Today Groupon (NASDAQ: GRPN) is restating it's first public earnings release (downwards). To me this isn't much of a surprise, and I think the Groupon's best days, sadly are already behind it. In the same boat as Groupon is Pandora (NYSE: P), and the "titan" of the group, Netflix (NASDAQ: NFLX).
It's a simple strategy, but buy what you know. And my question is, who do you know that is truly in love with or obsessed with any of these services? At one point in time ... yes. I had Netflix, I've used Groupon, I listened to Pandora ... but now, I wouldn't give them a second glance. The barriers to entry are too low, and there are far too many alternatives that are cheaper and often better.
Groupon I think is in the worst position. It's business model has been replicated by several smaller companies such as Scoutmob and Living Social, but now some of the big boys are getting involved too. Amazon (NASDAQ: AMZN) and Open Table both offer deals in similar fashion. Unfortunately for Groupon it's just too easy of a business model to replicate. Scoutmob has the added bonus of not even having to buy anything, you simply show them your phone and you're done! I don't see Groupon changing their game plan in a meaningful way. Their retention of both users (and business partners) leaves much to be desired and it's only a matter of time before they are bought up in a fire sale or simply crash and burn.
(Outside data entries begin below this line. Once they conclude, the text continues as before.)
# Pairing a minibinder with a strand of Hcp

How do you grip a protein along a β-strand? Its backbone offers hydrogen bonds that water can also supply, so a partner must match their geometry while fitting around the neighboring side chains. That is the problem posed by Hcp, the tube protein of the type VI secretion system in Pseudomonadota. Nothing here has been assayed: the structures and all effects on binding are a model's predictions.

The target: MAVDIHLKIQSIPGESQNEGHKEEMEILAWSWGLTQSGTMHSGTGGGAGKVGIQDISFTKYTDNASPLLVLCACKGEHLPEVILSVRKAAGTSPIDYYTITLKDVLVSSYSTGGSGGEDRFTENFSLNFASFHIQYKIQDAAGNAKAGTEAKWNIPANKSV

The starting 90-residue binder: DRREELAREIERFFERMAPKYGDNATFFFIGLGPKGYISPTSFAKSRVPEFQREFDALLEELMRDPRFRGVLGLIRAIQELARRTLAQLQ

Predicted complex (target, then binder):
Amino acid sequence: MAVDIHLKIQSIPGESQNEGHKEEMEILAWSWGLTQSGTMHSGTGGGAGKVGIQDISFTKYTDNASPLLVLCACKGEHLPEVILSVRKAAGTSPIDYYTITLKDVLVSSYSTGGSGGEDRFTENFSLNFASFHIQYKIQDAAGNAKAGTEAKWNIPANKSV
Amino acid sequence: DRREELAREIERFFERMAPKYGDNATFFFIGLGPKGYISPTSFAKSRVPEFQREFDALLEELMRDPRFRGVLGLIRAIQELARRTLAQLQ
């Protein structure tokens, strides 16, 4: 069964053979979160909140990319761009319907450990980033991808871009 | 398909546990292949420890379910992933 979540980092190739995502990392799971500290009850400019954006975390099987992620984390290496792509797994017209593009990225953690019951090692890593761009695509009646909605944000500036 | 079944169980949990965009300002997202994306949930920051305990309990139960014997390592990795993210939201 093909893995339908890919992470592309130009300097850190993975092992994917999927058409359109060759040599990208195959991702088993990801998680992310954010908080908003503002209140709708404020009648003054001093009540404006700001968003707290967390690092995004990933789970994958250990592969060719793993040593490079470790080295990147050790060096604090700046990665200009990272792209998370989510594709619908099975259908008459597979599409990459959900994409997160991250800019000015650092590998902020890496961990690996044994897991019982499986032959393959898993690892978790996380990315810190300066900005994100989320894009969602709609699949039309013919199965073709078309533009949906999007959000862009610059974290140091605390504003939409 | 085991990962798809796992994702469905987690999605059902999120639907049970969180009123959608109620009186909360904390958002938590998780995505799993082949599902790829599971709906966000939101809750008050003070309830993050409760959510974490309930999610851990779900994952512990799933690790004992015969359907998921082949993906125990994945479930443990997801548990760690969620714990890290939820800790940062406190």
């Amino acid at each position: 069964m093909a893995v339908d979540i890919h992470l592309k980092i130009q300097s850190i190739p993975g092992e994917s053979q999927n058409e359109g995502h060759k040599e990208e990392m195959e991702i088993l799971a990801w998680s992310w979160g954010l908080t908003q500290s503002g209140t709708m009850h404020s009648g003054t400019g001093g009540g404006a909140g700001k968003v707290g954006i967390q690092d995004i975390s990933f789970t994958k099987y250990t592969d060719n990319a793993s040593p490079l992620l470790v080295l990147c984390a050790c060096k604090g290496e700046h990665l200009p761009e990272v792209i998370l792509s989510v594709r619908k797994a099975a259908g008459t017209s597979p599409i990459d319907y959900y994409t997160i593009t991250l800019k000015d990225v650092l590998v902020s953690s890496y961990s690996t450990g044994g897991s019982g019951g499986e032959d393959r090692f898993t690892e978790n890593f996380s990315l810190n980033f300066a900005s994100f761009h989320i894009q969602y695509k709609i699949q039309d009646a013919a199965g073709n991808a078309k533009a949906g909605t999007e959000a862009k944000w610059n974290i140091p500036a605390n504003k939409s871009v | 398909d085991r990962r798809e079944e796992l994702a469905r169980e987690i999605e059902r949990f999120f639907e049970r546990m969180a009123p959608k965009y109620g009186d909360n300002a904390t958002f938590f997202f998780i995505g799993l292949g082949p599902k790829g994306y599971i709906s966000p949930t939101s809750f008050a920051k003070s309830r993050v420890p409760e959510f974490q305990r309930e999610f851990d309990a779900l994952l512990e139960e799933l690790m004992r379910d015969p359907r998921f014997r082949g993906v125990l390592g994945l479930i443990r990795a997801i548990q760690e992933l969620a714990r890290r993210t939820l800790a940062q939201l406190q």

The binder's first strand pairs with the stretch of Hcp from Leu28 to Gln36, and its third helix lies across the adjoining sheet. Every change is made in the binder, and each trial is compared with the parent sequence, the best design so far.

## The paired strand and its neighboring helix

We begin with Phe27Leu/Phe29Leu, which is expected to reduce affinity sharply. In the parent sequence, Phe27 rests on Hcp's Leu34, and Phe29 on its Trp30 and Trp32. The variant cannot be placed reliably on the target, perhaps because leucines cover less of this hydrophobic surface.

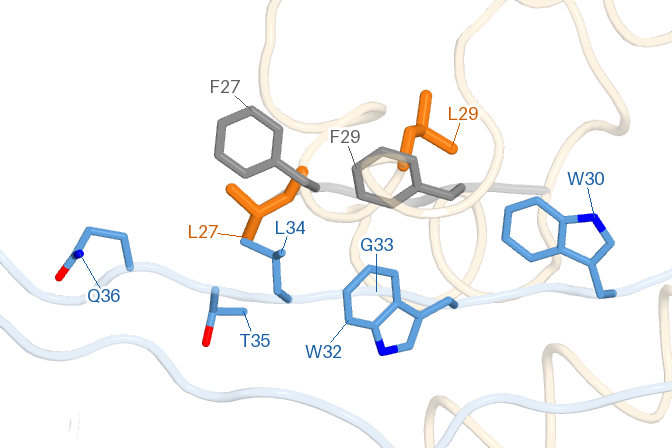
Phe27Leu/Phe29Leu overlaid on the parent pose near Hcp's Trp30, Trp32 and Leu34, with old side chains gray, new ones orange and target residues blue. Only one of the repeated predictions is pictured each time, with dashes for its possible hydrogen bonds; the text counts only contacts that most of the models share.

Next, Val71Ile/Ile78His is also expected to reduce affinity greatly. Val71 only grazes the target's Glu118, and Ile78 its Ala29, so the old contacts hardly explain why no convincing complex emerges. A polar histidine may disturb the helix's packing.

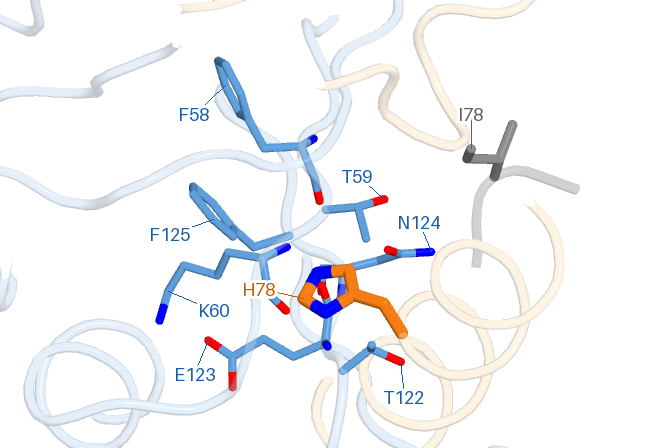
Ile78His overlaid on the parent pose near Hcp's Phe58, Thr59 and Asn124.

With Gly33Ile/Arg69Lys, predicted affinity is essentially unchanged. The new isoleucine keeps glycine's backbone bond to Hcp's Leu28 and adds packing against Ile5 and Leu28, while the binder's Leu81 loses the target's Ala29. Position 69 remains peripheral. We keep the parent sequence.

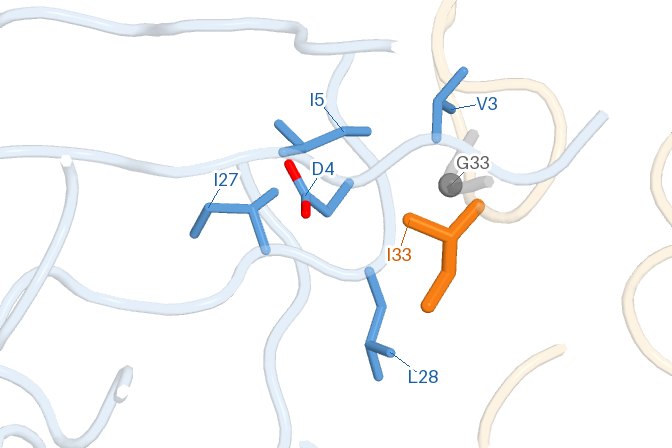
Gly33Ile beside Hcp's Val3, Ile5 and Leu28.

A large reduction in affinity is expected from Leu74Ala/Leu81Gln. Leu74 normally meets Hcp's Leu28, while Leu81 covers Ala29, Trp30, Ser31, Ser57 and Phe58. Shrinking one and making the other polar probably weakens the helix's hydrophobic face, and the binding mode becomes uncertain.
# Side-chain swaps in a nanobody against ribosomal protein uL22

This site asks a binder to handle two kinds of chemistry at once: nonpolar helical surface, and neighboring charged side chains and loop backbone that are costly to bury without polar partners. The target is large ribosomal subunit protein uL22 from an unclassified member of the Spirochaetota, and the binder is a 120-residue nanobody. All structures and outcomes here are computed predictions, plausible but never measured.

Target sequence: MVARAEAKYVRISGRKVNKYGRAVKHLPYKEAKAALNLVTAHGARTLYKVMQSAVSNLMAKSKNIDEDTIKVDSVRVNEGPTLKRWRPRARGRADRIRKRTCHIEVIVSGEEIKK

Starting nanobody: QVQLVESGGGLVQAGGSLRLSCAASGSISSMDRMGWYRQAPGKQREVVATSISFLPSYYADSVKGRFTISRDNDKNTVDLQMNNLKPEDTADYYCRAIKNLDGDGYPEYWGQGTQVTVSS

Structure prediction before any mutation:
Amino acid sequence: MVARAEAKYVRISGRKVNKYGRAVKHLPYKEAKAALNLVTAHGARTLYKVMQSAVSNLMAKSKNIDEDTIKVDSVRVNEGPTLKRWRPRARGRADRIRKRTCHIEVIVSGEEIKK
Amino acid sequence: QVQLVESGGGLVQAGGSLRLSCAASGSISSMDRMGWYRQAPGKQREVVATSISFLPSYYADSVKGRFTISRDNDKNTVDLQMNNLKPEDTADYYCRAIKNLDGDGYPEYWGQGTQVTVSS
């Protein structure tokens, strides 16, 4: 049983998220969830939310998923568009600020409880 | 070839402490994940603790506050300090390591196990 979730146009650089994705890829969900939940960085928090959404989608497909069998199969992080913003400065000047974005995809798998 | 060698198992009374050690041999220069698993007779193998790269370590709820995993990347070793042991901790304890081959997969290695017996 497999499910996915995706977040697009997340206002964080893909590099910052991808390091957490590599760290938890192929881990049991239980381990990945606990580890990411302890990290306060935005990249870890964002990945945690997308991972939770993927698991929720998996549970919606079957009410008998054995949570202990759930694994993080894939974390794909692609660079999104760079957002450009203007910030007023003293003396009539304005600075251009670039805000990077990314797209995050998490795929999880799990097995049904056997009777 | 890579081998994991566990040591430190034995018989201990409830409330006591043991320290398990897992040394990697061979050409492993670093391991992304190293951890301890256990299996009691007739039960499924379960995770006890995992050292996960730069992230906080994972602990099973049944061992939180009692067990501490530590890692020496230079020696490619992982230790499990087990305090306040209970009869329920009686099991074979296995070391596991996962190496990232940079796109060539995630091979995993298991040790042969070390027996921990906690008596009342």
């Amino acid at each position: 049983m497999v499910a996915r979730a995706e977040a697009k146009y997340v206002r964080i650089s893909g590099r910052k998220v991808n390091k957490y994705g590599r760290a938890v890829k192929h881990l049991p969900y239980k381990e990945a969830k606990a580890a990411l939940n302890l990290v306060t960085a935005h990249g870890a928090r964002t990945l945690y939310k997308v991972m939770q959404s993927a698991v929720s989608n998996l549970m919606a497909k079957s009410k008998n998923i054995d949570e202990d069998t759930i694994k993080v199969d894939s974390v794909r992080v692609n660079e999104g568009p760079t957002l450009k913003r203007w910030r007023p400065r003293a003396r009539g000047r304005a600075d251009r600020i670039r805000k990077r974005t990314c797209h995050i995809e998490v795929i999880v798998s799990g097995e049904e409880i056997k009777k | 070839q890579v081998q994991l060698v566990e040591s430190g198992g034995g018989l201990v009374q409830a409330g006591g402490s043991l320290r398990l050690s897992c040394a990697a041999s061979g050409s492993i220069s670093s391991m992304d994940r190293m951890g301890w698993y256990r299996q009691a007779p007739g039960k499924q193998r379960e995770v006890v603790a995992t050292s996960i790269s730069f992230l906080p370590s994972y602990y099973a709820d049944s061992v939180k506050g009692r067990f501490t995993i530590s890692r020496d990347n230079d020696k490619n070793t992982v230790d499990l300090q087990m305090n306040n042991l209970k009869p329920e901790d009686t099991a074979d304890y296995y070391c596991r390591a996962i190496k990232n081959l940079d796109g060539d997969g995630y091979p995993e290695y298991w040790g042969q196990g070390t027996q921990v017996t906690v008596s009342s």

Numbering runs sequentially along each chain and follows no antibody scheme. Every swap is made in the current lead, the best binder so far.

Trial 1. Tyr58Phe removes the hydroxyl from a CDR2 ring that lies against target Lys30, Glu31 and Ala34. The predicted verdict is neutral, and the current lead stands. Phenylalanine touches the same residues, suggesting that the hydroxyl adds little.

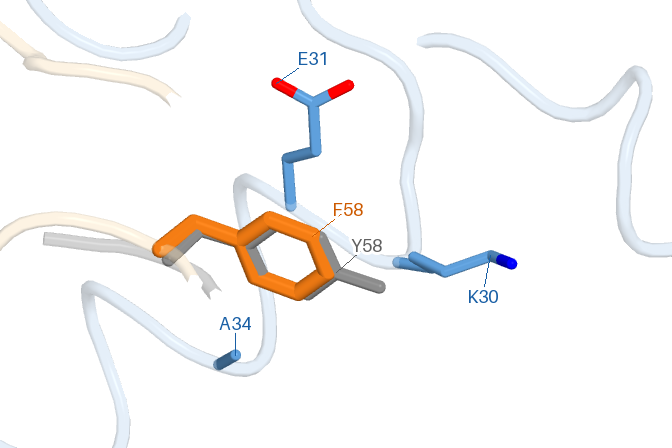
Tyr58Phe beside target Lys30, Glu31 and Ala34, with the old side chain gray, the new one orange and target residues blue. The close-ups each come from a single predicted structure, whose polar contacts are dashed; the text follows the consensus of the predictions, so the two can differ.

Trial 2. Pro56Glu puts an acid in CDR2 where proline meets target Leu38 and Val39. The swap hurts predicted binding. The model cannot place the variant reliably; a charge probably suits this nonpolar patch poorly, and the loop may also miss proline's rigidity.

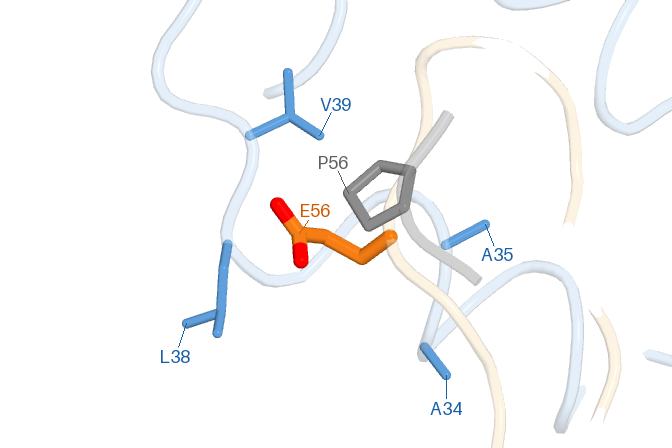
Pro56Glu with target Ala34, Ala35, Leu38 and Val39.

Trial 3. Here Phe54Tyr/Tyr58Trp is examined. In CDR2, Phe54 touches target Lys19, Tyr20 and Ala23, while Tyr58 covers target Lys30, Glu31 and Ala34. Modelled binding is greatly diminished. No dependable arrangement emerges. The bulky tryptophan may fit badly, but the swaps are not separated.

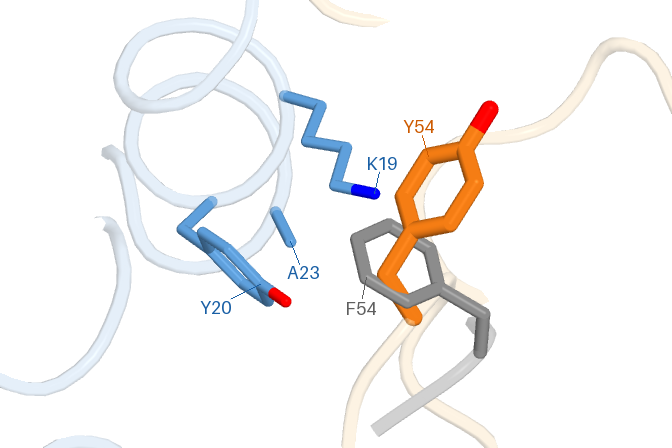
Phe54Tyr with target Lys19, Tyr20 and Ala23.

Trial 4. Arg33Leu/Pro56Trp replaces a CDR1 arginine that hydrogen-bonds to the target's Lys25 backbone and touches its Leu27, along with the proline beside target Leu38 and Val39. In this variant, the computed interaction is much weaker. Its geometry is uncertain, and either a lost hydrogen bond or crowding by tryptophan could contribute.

Pandora was certainly a great App when it came out. It definitely (in my opinion) helped pave the way for internet radio and gave people the ability to create their own stations rather than listen to the repetitive nonsense that's on the radio now. Making money off this innovation however, has proved to be a bit of a problem. Pandora has to pay for content ... but users generally don't want to pay to hear it, just ask the folks over at Sirius/XM. Once Pandora switched to a Pay to Play (or listen to commercials), other Apps started appearing replicating Pandora's model but keeping the cost to the user down. Jango is the most direct comparison but iHeartRadio is also making strong inroads. Again, Pandora has yet to find a way to make money off their product ... and I don't see them finding a way anytime soon.
Lastly there's Netflix. They've been around the longest, are profitable, and have a wide subscriber base. They were very smart to lock in some great deals for digital content with the movie studios for the first few years ... but have become a victim of their own success. Seeing how valuable the digital rights were to their content, movie and production studios now want a great deal more for the same rights. It's not easy for Netflix to keep the subscription price the same when their costs increase 10 fold ... as we saw when they tried to create 2 different prices for Digital and Physical subscribers. Anyone who has Netflix now probably sees that the number of movies and shows has decreased somewhat as deals with various studios have expired and have not been renegotiated. While Netflix is certainly the strongest company of the bunch, with competition from even bigger companies such as Apple (NASDAQ: AAPL) and Amazon and Microsoft by way of the Xbox, I don't see a way for Netflix to survive on it's own. It's digital only subscribers will ultimately leave and the folks who want to be mailed DVDs will be better served at a retail location or by Redbox ... until DVDs go the way of VHS.